Extracted records →
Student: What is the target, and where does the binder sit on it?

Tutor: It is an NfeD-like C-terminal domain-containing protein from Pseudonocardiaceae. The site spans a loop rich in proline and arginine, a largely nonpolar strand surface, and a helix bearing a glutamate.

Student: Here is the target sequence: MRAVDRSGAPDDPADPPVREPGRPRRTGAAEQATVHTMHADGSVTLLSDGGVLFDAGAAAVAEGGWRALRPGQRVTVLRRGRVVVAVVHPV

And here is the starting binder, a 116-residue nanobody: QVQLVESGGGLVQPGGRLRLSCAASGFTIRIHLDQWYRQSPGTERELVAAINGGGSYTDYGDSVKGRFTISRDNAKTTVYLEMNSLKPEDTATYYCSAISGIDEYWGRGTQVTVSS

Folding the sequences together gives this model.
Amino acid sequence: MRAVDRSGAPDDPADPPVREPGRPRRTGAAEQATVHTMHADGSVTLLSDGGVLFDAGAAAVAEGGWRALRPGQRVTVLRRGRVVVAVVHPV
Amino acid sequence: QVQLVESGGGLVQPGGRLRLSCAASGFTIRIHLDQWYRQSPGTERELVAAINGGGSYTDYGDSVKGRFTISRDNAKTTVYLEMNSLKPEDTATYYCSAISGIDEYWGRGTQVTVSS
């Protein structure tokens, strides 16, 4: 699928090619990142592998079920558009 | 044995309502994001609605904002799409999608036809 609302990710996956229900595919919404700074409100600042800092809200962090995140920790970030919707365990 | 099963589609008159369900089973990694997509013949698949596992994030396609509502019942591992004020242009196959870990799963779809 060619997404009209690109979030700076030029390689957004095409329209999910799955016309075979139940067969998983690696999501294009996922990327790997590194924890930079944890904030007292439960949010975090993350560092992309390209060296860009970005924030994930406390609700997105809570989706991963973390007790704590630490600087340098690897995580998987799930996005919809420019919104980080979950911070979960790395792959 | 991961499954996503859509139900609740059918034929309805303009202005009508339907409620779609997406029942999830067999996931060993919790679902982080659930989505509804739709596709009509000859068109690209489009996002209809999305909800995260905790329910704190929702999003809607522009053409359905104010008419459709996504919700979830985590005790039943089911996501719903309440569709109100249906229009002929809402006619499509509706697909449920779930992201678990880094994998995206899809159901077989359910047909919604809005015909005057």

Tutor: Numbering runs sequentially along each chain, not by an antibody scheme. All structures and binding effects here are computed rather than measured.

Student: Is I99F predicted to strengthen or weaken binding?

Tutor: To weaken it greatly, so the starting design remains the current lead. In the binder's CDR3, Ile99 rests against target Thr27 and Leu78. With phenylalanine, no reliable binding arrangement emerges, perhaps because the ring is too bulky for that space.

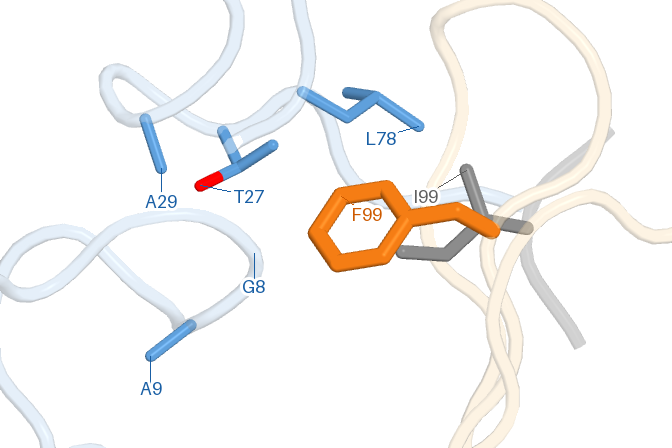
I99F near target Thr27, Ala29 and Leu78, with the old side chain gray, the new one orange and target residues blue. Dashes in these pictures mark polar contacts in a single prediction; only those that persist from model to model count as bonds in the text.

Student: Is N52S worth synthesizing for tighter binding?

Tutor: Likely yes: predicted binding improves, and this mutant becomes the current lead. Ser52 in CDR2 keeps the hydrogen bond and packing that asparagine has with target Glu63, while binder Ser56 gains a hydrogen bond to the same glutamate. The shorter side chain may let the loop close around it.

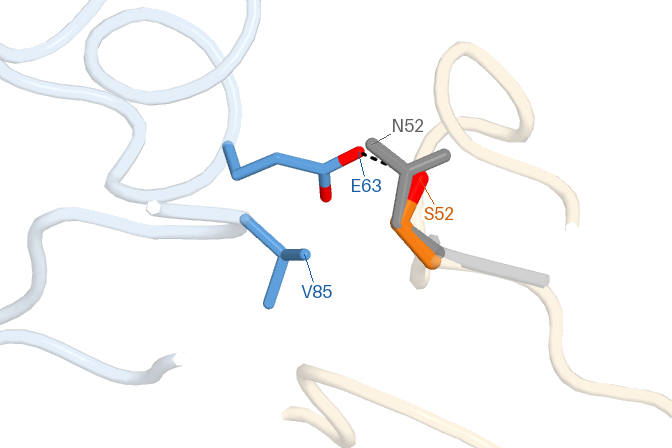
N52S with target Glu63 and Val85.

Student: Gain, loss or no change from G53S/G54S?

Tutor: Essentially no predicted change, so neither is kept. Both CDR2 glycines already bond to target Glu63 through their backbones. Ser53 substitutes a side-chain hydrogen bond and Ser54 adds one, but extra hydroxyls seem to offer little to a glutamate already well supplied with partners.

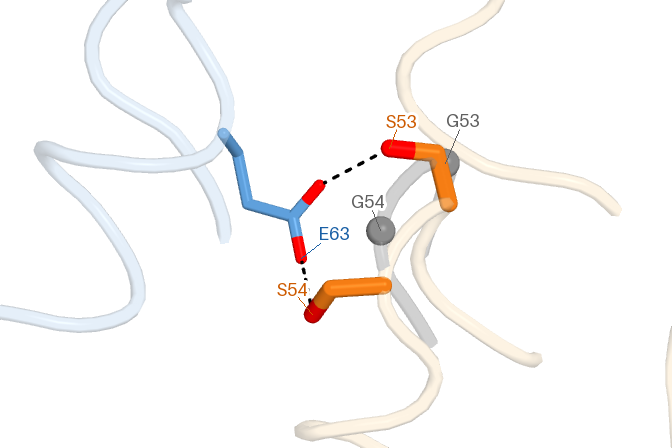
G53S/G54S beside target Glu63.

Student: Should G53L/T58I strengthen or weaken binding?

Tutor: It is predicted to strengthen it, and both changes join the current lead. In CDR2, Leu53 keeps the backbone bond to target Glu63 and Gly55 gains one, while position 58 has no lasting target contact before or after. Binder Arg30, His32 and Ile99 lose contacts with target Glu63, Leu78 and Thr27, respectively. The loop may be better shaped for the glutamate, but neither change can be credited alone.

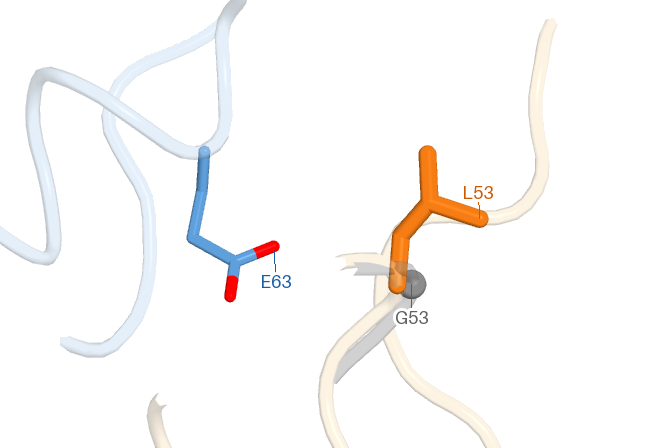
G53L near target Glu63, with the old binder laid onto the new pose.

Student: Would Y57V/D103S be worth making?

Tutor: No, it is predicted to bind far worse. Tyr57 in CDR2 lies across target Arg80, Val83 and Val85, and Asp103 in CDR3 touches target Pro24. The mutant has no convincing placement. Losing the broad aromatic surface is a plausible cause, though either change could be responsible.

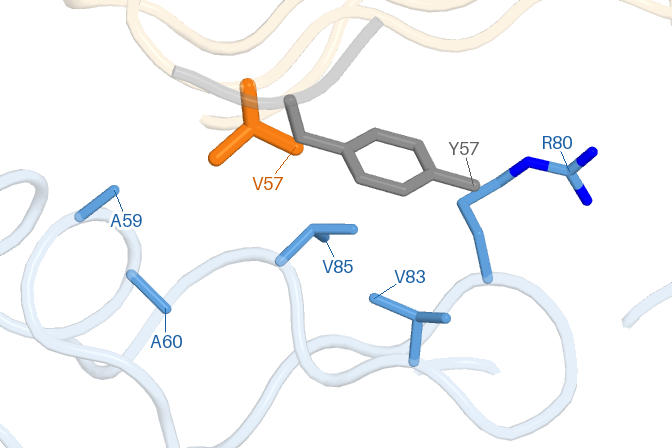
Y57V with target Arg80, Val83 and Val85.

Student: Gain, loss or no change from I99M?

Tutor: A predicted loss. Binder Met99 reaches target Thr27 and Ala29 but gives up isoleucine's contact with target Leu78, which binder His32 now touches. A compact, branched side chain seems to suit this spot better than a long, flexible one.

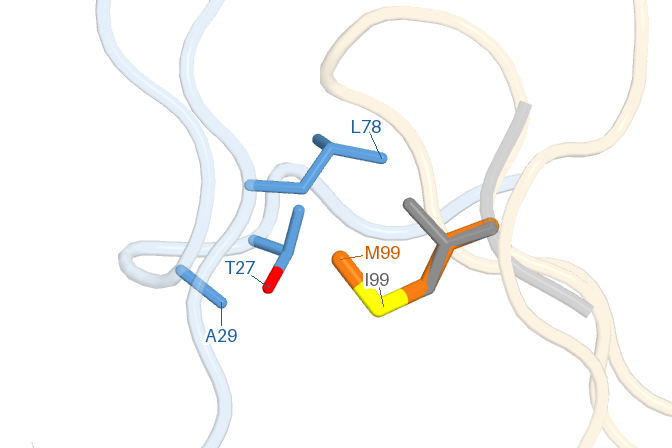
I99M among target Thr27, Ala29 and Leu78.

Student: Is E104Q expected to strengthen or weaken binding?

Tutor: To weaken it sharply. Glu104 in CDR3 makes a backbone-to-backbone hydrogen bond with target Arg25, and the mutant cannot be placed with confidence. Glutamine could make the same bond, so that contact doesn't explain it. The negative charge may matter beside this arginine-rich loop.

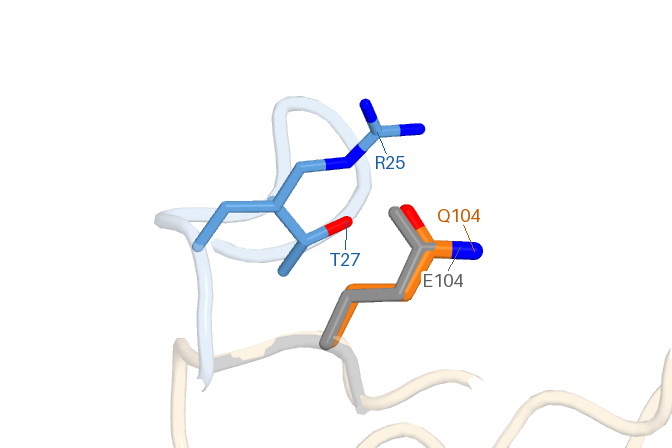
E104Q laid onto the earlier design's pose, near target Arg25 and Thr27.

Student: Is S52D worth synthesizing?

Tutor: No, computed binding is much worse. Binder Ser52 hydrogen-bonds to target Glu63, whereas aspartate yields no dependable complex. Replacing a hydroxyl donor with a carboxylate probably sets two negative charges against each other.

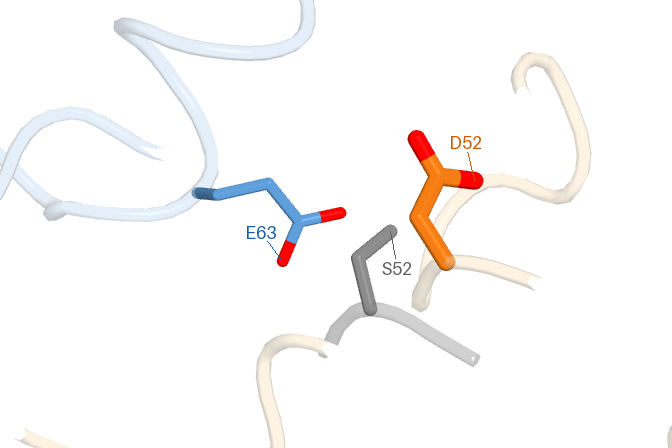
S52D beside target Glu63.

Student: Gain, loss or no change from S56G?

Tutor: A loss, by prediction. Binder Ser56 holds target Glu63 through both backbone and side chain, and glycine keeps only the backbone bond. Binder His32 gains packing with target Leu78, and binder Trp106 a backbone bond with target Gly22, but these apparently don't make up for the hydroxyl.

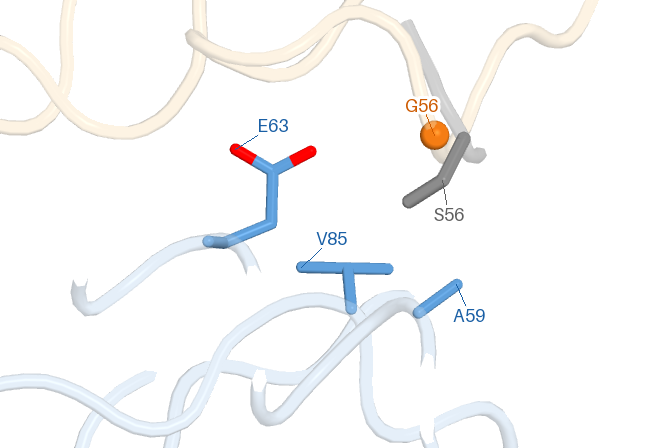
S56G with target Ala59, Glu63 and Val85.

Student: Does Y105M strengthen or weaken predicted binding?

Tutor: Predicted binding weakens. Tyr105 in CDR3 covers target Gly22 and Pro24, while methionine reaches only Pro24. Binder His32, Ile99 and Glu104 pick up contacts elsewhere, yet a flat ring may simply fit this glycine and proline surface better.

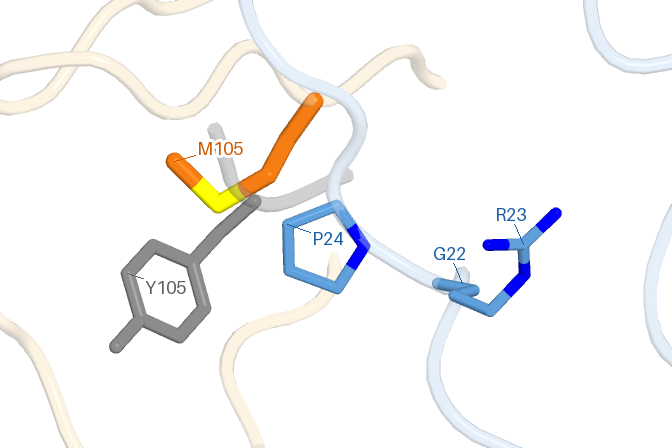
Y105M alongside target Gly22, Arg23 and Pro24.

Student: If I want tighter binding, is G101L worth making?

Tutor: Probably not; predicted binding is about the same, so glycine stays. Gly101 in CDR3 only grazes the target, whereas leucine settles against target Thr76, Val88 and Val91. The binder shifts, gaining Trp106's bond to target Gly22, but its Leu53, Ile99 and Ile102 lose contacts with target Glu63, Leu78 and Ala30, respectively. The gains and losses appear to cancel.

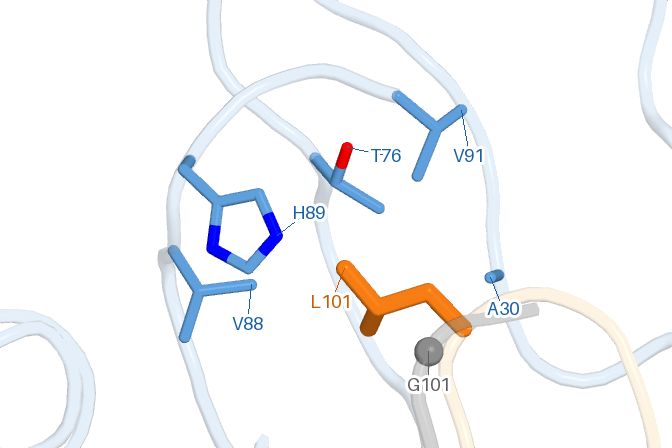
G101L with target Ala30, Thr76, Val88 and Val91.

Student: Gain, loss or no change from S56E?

Instructions for the task → Apply a filter for "arginine" to the data above, then copy each line that matches.

Solution to this exercise →
Tutor: It is an NfeD-like C-terminal domain-containing protein from Pseudonocardiaceae. The site spans a loop rich in proline and arginine, a largely nonpolar strand surface, and a helix bearing a glutamate.
Tutor: To weaken it sharply. Glu104 in CDR3 makes a backbone-to-backbone hydrogen bond with target Arg25, and the mutant cannot be placed with confidence. Glutamine could make the same bond, so that contact doesn't explain it. The negative charge may matter beside this arginine-rich loop.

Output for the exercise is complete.